Entries taken from a collection
§ §

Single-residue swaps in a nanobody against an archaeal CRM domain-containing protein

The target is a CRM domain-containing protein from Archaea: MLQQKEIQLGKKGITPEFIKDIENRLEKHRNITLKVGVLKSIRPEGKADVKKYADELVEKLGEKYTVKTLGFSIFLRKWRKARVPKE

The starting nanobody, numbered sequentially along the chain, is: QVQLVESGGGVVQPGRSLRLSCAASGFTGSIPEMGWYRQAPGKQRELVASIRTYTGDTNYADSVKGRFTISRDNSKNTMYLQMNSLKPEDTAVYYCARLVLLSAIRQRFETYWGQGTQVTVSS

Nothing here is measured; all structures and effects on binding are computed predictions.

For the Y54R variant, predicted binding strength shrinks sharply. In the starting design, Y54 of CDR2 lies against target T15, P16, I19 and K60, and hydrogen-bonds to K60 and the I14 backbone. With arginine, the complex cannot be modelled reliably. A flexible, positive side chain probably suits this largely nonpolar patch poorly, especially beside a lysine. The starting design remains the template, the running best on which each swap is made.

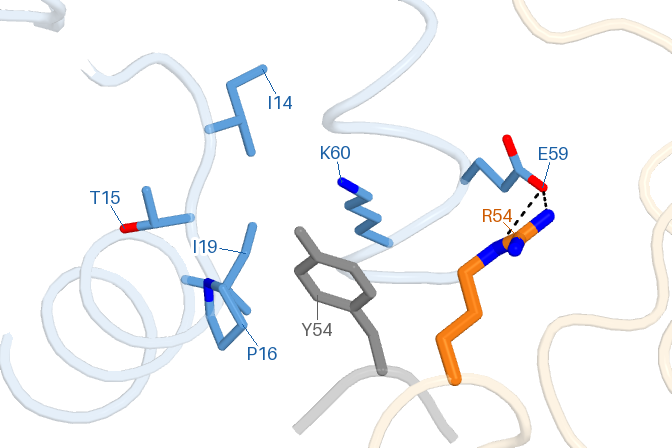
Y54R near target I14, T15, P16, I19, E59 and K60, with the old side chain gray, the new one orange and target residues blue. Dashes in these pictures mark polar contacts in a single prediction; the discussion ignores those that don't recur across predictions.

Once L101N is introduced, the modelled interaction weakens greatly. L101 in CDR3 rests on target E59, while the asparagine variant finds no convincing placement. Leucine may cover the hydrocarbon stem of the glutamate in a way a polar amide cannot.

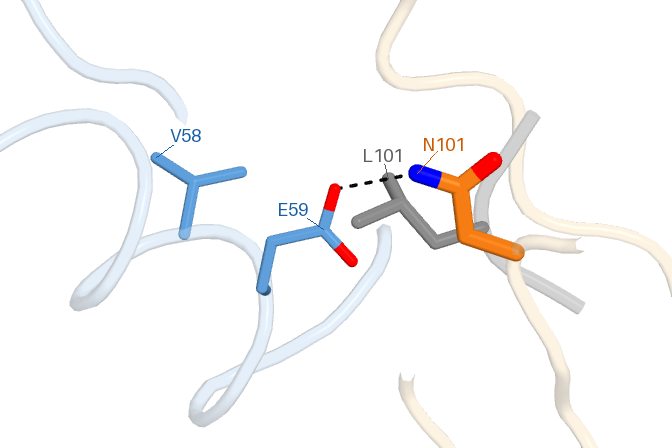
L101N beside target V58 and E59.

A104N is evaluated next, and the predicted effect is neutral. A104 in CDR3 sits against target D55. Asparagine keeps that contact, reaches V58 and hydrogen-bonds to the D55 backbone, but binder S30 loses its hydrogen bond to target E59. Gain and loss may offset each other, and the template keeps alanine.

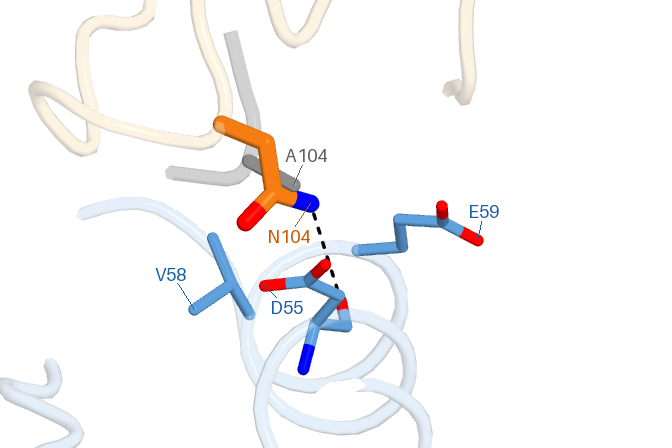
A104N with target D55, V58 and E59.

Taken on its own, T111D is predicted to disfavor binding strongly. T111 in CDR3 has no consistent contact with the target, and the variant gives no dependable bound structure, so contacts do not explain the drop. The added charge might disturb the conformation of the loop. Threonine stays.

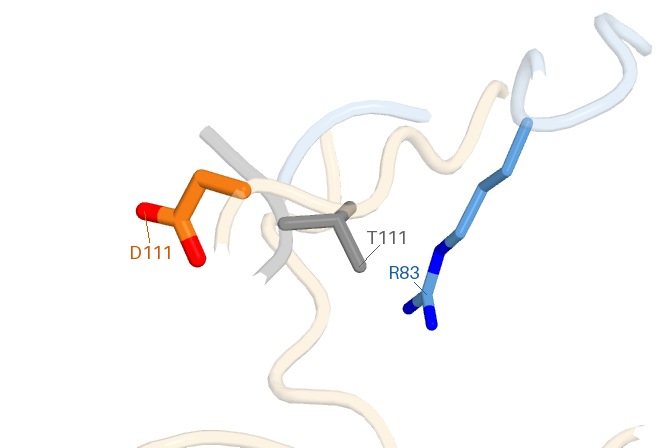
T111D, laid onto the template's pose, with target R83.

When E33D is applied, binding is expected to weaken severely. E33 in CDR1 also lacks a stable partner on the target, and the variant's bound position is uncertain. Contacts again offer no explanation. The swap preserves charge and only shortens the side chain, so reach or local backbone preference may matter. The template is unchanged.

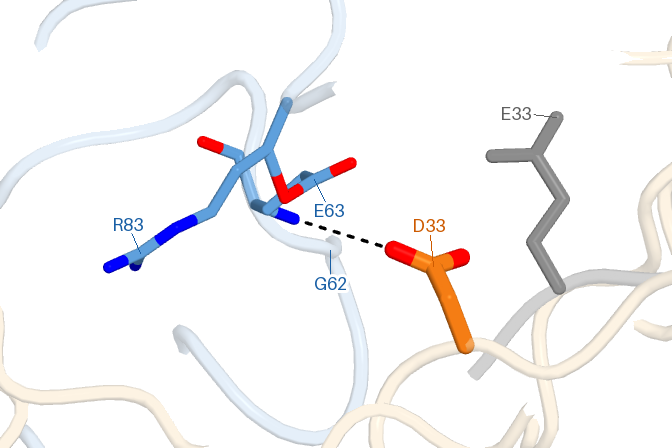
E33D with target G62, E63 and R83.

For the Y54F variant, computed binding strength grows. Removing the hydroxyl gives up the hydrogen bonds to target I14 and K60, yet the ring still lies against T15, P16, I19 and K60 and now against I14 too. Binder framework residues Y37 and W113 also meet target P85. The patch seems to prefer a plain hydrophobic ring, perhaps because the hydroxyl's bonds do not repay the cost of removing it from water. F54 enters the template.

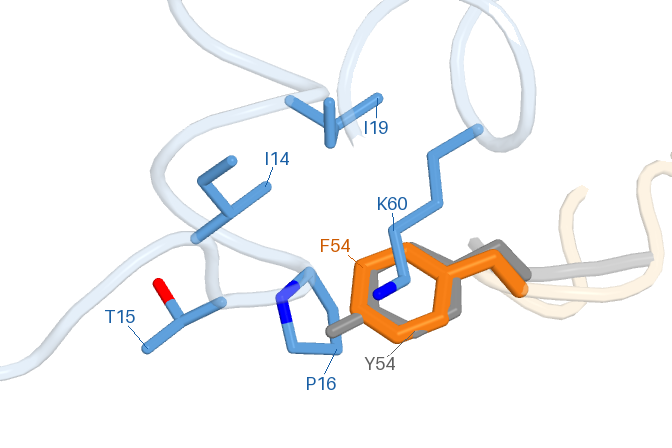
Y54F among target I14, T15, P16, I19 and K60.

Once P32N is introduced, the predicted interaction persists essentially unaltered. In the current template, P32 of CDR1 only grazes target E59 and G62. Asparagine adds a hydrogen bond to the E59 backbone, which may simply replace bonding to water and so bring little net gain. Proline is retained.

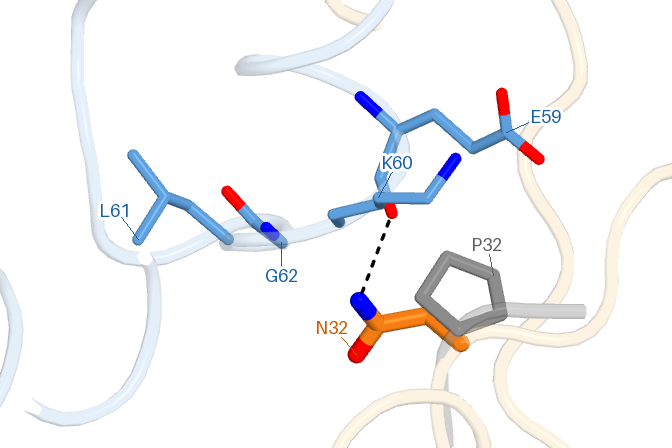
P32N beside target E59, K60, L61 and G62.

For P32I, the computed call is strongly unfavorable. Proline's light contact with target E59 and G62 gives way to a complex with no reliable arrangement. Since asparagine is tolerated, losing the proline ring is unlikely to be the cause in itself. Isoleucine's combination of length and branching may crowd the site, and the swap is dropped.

§ §

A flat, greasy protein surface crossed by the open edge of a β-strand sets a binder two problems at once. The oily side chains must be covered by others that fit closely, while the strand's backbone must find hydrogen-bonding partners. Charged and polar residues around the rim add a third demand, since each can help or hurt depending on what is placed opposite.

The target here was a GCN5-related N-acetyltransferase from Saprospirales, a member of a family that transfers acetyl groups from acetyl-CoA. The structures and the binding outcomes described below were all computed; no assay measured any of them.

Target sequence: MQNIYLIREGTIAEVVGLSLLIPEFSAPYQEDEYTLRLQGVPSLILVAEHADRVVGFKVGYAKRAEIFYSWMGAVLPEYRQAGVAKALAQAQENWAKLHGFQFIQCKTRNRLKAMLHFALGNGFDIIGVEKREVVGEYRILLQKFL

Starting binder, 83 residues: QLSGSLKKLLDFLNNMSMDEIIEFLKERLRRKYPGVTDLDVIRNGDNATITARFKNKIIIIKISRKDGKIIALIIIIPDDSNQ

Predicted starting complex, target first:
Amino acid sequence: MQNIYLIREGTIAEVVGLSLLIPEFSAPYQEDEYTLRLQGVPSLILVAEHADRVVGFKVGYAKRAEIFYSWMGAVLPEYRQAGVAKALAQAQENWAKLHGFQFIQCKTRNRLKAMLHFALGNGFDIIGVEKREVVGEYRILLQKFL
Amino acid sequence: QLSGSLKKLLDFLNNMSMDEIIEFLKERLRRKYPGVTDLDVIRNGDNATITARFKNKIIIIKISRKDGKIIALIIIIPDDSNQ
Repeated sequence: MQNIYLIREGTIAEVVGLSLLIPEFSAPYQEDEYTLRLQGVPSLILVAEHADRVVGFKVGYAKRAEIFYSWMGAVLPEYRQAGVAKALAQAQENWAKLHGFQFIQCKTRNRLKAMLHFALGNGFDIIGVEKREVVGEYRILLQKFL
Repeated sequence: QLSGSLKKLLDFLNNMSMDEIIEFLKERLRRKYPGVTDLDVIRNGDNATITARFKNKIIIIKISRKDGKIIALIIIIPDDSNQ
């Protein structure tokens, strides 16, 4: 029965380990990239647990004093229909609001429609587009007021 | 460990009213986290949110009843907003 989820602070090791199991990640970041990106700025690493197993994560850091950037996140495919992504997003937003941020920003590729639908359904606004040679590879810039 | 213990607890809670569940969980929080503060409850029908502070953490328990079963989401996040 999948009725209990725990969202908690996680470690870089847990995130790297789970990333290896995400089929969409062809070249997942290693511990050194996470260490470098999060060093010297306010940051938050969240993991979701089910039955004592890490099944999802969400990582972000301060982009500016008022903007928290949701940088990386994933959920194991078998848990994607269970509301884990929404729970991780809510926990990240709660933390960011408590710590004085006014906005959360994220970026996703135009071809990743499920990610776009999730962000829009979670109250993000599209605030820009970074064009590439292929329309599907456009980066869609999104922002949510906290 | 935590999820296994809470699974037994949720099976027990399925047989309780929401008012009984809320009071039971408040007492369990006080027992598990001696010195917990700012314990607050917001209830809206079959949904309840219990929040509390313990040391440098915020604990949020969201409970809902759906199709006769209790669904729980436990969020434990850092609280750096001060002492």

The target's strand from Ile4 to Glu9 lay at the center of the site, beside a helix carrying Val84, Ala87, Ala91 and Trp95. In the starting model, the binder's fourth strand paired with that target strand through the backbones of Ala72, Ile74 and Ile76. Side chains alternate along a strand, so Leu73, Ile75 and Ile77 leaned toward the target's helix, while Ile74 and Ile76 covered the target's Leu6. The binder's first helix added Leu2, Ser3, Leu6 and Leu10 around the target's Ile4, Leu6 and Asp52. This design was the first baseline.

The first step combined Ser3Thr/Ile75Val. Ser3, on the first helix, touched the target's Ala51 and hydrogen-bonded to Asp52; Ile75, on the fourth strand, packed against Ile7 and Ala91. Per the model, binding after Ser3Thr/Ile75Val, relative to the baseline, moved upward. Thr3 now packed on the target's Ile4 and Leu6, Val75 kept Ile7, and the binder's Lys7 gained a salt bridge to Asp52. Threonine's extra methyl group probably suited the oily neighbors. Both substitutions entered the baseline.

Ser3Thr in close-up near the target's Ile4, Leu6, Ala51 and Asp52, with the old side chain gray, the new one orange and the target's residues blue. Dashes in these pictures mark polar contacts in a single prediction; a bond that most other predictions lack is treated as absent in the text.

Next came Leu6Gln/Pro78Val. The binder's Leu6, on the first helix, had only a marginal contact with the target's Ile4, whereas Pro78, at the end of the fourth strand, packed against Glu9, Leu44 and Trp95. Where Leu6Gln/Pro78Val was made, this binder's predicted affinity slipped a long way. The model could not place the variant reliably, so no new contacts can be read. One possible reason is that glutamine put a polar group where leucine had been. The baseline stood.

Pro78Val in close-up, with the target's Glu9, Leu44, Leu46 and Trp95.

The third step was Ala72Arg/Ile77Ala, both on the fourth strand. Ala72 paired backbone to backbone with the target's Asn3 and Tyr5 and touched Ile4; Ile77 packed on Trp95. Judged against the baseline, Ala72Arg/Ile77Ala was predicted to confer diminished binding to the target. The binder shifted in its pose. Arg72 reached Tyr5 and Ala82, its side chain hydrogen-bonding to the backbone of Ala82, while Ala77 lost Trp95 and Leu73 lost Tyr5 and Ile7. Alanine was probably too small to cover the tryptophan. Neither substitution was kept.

§ §

- _Description of the task_
Find the line with "E33D with target G62, E63 and R83." and the line with "For P32I, the" in the records above. Copy both and all lines between them exactly, without pictures.

- _Completed task_
E33D with target G62, E63 and R83.

For the Y54F variant, computed binding strength grows. Removing the hydroxyl gives up the hydrogen bonds to target I14 and K60, yet the ring still lies against T15, P16, I19 and K60 and now against I14 too. Binder framework residues Y37 and W113 also meet target P85. The patch seems to prefer a plain hydrophobic ring, perhaps because the hydroxyl's bonds do not repay the cost of removing it from water. F54 enters the template.

Y54F among target I14, T15, P16, I19 and K60.

Once P32N is introduced, the predicted interaction persists essentially unaltered. In the current template, P32 of CDR1 only grazes target E59 and G62. Asparagine adds a hydrogen bond to the E59 backbone, which may simply replace bonding to water and so bring little net gain. Proline is retained.

P32N beside target E59, K60, L61 and G62.

For P32I, the computed call is strongly unfavorable. Proline's light contact with target E59 and G62 gives way to a complex with no reliable arrangement. Since asparagine is tolerated, losing the proline ring is unlikely to be the cause in itself. Isoleucine's combination of length and branching may crowd the site, and the swap is dropped.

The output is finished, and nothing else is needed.